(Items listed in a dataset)
┌──

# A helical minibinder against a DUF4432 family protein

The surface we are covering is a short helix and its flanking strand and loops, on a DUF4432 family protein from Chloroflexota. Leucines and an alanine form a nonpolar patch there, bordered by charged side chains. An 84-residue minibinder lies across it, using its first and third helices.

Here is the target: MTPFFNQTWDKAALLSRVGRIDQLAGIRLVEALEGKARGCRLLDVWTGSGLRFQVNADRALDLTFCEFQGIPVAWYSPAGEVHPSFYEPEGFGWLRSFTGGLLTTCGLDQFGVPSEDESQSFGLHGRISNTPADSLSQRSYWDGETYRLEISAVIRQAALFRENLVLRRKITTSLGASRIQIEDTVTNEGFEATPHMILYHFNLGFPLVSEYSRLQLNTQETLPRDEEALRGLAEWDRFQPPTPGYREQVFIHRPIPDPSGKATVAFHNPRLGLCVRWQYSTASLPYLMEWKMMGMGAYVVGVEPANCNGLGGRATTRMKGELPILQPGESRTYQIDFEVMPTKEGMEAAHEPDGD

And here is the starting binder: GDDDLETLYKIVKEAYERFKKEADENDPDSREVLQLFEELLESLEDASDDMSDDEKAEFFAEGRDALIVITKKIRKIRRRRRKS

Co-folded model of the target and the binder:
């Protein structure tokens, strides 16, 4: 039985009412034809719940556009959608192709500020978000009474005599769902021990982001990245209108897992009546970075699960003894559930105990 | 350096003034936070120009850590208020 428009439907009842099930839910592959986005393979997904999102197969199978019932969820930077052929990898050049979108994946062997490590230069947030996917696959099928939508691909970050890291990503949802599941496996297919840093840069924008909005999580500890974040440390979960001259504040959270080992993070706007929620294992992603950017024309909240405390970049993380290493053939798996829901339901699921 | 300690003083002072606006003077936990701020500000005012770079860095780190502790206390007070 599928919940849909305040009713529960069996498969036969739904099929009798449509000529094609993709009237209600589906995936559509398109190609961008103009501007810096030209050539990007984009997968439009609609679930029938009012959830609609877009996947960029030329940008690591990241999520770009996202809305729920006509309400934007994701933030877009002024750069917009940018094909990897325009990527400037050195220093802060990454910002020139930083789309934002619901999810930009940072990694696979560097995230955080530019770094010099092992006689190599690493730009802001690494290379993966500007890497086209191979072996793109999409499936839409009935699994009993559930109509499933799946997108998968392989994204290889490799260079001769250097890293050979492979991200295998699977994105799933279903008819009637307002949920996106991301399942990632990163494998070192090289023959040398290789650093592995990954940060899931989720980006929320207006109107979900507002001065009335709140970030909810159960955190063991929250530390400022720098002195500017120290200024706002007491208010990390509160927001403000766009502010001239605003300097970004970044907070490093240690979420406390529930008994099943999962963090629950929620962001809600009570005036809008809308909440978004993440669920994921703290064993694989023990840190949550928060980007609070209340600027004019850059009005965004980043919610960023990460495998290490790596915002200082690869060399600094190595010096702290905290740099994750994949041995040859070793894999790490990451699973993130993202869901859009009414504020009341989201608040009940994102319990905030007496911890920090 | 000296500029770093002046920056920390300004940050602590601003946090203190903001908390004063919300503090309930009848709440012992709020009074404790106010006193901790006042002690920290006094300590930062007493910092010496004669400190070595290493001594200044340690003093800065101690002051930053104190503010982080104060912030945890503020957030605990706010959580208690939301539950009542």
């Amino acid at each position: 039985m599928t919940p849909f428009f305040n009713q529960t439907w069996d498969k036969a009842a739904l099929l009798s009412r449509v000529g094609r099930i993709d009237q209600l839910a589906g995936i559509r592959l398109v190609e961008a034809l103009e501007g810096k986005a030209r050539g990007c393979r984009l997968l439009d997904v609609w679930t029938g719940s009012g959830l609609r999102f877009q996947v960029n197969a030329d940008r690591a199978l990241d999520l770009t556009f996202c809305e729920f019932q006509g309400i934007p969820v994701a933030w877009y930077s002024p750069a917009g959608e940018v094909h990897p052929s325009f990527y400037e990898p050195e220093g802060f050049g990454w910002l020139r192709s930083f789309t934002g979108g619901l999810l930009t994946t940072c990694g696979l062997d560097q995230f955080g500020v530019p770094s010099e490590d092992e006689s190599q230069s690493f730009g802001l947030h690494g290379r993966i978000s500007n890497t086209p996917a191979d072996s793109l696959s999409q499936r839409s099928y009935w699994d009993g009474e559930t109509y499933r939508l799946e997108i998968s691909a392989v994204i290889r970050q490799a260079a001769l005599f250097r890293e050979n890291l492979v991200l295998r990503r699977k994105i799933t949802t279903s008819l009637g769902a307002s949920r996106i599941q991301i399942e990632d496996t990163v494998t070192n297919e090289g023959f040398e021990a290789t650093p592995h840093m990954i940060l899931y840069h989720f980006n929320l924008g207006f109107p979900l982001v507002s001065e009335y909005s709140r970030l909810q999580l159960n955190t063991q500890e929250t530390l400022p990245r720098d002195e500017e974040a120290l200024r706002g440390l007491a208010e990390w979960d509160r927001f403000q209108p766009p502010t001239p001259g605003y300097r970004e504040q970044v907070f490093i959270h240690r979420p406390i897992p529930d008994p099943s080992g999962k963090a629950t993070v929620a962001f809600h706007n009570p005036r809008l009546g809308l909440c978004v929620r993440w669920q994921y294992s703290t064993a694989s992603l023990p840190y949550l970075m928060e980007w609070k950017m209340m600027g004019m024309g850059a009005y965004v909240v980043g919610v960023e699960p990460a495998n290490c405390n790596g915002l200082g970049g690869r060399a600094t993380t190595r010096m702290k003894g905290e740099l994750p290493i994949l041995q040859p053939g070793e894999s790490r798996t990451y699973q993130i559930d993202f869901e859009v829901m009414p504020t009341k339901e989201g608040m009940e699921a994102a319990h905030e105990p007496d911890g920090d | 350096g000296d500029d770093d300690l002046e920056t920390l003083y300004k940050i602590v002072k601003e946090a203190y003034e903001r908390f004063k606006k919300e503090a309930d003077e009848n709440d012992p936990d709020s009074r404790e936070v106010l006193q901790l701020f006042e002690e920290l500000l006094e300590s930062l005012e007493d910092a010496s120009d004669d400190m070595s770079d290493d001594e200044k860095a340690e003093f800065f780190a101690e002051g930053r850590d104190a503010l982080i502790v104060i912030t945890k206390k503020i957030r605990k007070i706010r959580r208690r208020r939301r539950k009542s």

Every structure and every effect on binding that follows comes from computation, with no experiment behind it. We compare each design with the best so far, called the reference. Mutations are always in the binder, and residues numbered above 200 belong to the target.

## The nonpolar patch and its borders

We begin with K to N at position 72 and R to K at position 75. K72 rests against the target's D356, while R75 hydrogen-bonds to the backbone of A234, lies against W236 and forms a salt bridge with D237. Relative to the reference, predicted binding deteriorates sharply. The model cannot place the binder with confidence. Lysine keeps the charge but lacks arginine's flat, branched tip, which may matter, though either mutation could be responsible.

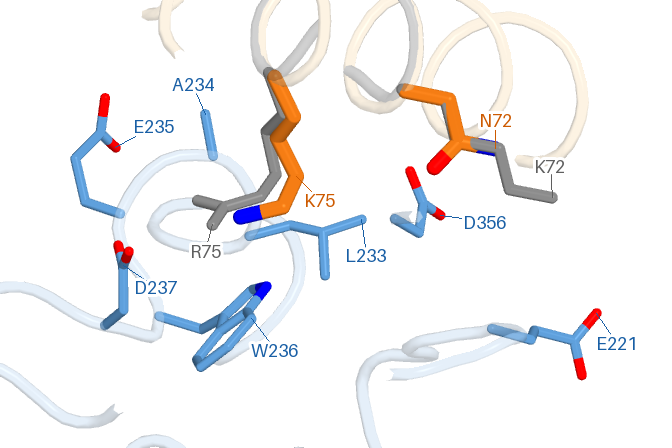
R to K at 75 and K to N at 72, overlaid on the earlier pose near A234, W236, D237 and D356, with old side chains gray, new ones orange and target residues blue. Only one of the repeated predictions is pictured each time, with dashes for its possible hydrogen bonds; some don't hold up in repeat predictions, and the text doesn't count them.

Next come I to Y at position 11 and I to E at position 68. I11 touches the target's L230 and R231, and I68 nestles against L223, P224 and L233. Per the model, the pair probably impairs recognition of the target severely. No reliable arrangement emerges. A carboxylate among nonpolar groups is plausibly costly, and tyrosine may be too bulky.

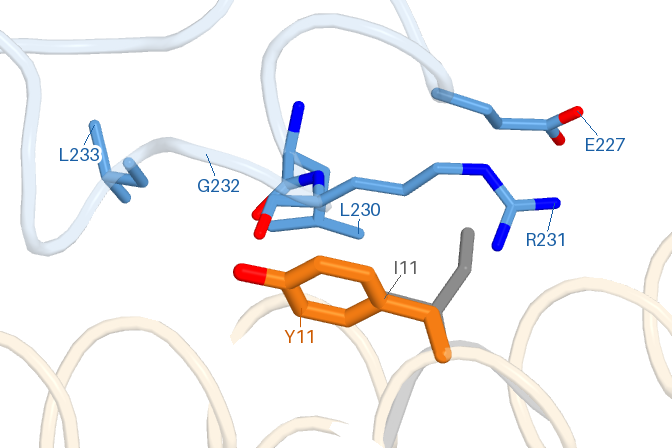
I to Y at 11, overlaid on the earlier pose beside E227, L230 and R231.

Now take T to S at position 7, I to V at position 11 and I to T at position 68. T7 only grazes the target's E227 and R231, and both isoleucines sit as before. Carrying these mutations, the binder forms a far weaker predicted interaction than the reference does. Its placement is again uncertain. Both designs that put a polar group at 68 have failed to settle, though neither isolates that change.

└──

→ **Exercise instructions**
Please output the entries above exactly, leaving out every picture.

→ **Solution**
# A helical minibinder against a DUF4432 family protein

The surface we are covering is a short helix and its flanking strand and loops, on a DUF4432 family protein from Chloroflexota. Leucines and an alanine form a nonpolar patch there, bordered by charged side chains. An 84-residue minibinder lies across it, using its first and third helices.

Here is the target: MTPFFNQTWDKAALLSRVGRIDQLAGIRLVEALEGKARGCRLLDVWTGSGLRFQVNADRALDLTFCEFQGIPVAWYSPAGEVHPSFYEPEGFGWLRSFTGGLLTTCGLDQFGVPSEDESQSFGLHGRISNTPADSLSQRSYWDGETYRLEISAVIRQAALFRENLVLRRKITTSLGASRIQIEDTVTNEGFEATPHMILYHFNLGFPLVSEYSRLQLNTQETLPRDEEALRGLAEWDRFQPPTPGYREQVFIHRPIPDPSGKATVAFHNPRLGLCVRWQYSTASLPYLMEWKMMGMGAYVVGVEPANCNGLGGRATTRMKGELPILQPGESRTYQIDFEVMPTKEGMEAAHEPDGD

And here is the starting binder: GDDDLETLYKIVKEAYERFKKEADENDPDSREVLQLFEELLESLEDASDDMSDDEKAEFFAEGRDALIVITKKIRKIRRRRRKS

Co-folded model of the target and the binder:
């Protein structure tokens, strides 16, 4: 039985009412034809719940556009959608192709500020978000009474005599769902021990982001990245209108897992009546970075699960003894559930105990 | 350096003034936070120009850590208020 428009439907009842099930839910592959986005393979997904999102197969199978019932969820930077052929990898050049979108994946062997490590230069947030996917696959099928939508691909970050890291990503949802599941496996297919840093840069924008909005999580500890974040440390979960001259504040959270080992993070706007929620294992992603950017024309909240405390970049993380290493053939798996829901339901699921 | 300690003083002072606006003077936990701020500000005012770079860095780190502790206390007070 599928919940849909305040009713529960069996498969036969739904099929009798449509000529094609993709009237209600589906995936559509398109190609961008103009501007810096030209050539990007984009997968439009609609679930029938009012959830609609877009996947960029030329940008690591990241999520770009996202809305729920006509309400934007994701933030877009002024750069917009940018094909990897325009990527400037050195220093802060990454910002020139930083789309934002619901999810930009940072990694696979560097995230955080530019770094010099092992006689190599690493730009802001690494290379993966500007890497086209191979072996793109999409499936839409009935699994009993559930109509499933799946997108998968392989994204290889490799260079001769250097890293050979492979991200295998699977994105799933279903008819009637307002949920996106991301399942990632990163494998070192090289023959040398290789650093592995990954940060899931989720980006929320207006109107979900507002001065009335709140970030909810159960955190063991929250530390400022720098002195500017120290200024706002007491208010990390509160927001403000766009502010001239605003300097970004970044907070490093240690979420406390529930008994099943999962963090629950929620962001809600009570005036809008809308909440978004993440669920994921703290064993694989023990840190949550928060980007609070209340600027004019850059009005965004980043919610960023990460495998290490790596915002200082690869060399600094190595010096702290905290740099994750994949041995040859070793894999790490990451699973993130993202869901859009009414504020009341989201608040009940994102319990905030007496911890920090 | 000296500029770093002046920056920390300004940050602590601003946090203190903001908390004063919300503090309930009848709440012992709020009074404790106010006193901790006042002690920290006094300590930062007493910092010496004669400190070595290493001594200044340690003093800065101690002051930053104190503010982080104060912030945890503020957030605990706010959580208690939301539950009542």
């Amino acid at each position: 039985m599928t919940p849909f428009f305040n009713q529960t439907w069996d498969k036969a009842a739904l099929l009798s009412r449509v000529g094609r099930i993709d009237q209600l839910a589906g995936i559509r592959l398109v190609e961008a034809l103009e501007g810096k986005a030209r050539g990007c393979r984009l997968l439009d997904v609609w679930t029938g719940s009012g959830l609609r999102f877009q996947v960029n197969a030329d940008r690591a199978l990241d999520l770009t556009f996202c809305e729920f019932q006509g309400i934007p969820v994701a933030w877009y930077s002024p750069a917009g959608e940018v094909h990897p052929s325009f990527y400037e990898p050195e220093g802060f050049g990454w910002l020139r192709s930083f789309t934002g979108g619901l999810l930009t994946t940072c990694g696979l062997d560097q995230f955080g500020v530019p770094s010099e490590d092992e006689s190599q230069s690493f730009g802001l947030h690494g290379r993966i978000s500007n890497t086209p996917a191979d072996s793109l696959s999409q499936r839409s099928y009935w699994d009993g009474e559930t109509y499933r939508l799946e997108i998968s691909a392989v994204i290889r970050q490799a260079a001769l005599f250097r890293e050979n890291l492979v991200l295998r990503r699977k994105i799933t949802t279903s008819l009637g769902a307002s949920r996106i599941q991301i399942e990632d496996t990163v494998t070192n297919e090289g023959f040398e021990a290789t650093p592995h840093m990954i940060l899931y840069h989720f980006n929320l924008g207006f109107p979900l982001v507002s001065e009335y909005s709140r970030l909810q999580l159960n955190t063991q500890e929250t530390l400022p990245r720098d002195e500017e974040a120290l200024r706002g440390l007491a208010e990390w979960d509160r927001f403000q209108p766009p502010t001239p001259g605003y300097r970004e504040q970044v907070f490093i959270h240690r979420p406390i897992p529930d008994p099943s080992g999962k963090a629950t993070v929620a962001f809600h706007n009570p005036r809008l009546g809308l909440c978004v929620r993440w669920q994921y294992s703290t064993a694989s992603l023990p840190y949550l970075m928060e980007w609070k950017m209340m600027g004019m024309g850059a009005y965004v909240v980043g919610v960023e699960p990460a495998n290490c405390n790596g915002l200082g970049g690869r060399a600094t993380t190595r010096m702290k003894g905290e740099l994750p290493i994949l041995q040859p053939g070793e894999s790490r798996t990451y699973q993130i559930d993202f869901e859009v829901m009414p504020t009341k339901e989201g608040m009940e699921a994102a319990h905030e105990p007496d911890g920090d | 350096g000296d500029d770093d300690l002046e920056t920390l003083y300004k940050i602590v002072k601003e946090a203190y003034e903001r908390f004063k606006k919300e503090a309930d003077e009848n709440d012992p936990d709020s009074r404790e936070v106010l006193q901790l701020f006042e002690e920290l500000l006094e300590s930062l005012e007493d910092a010496s120009d004669d400190m070595s770079d290493d001594e200044k860095a340690e003093f800065f780190a101690e002051g930053r850590d104190a503010l982080i502790v104060i912030t945890k206390k503020i957030r605990k007070i706010r959580r208690r208020r939301r539950k009542s």

Every structure and every effect on binding that follows comes from computation, with no experiment behind it. We compare each design with the best so far, called the reference. Mutations are always in the binder, and residues numbered above 200 belong to the target.

## The nonpolar patch and its borders

We begin with K to N at position 72 and R to K at position 75. K72 rests against the target's D356, while R75 hydrogen-bonds to the backbone of A234, lies against W236 and forms a salt bridge with D237. Relative to the reference, predicted binding deteriorates sharply. The model cannot place the binder with confidence. Lysine keeps the charge but lacks arginine's flat, branched tip, which may matter, though either mutation could be responsible.

R to K at 75 and K to N at 72, overlaid on the earlier pose near A234, W236, D237 and D356, with old side chains gray, new ones orange and target residues blue. Only one of the repeated predictions is pictured each time, with dashes for its possible hydrogen bonds; some don't hold up in repeat predictions, and the text doesn't count them.

Next come I to Y at position 11 and I to E at position 68. I11 touches the target's L230 and R231, and I68 nestles against L223, P224 and L233. Per the model, the pair probably impairs recognition of the target severely. No reliable arrangement emerges. A carboxylate among nonpolar groups is plausibly costly, and tyrosine may be too bulky.

I to Y at 11, overlaid on the earlier pose beside E227, L230 and R231.

Now take T to S at position 7, I to V at position 11 and I to T at position 68. T7 only grazes the target's E227 and R231, and both isoleucines sit as before. Carrying these mutations, the binder forms a far weaker predicted interaction than the reference does. Its placement is again uncertain. Both designs that put a polar group at 68 have failed to settle, though neither isolates that change.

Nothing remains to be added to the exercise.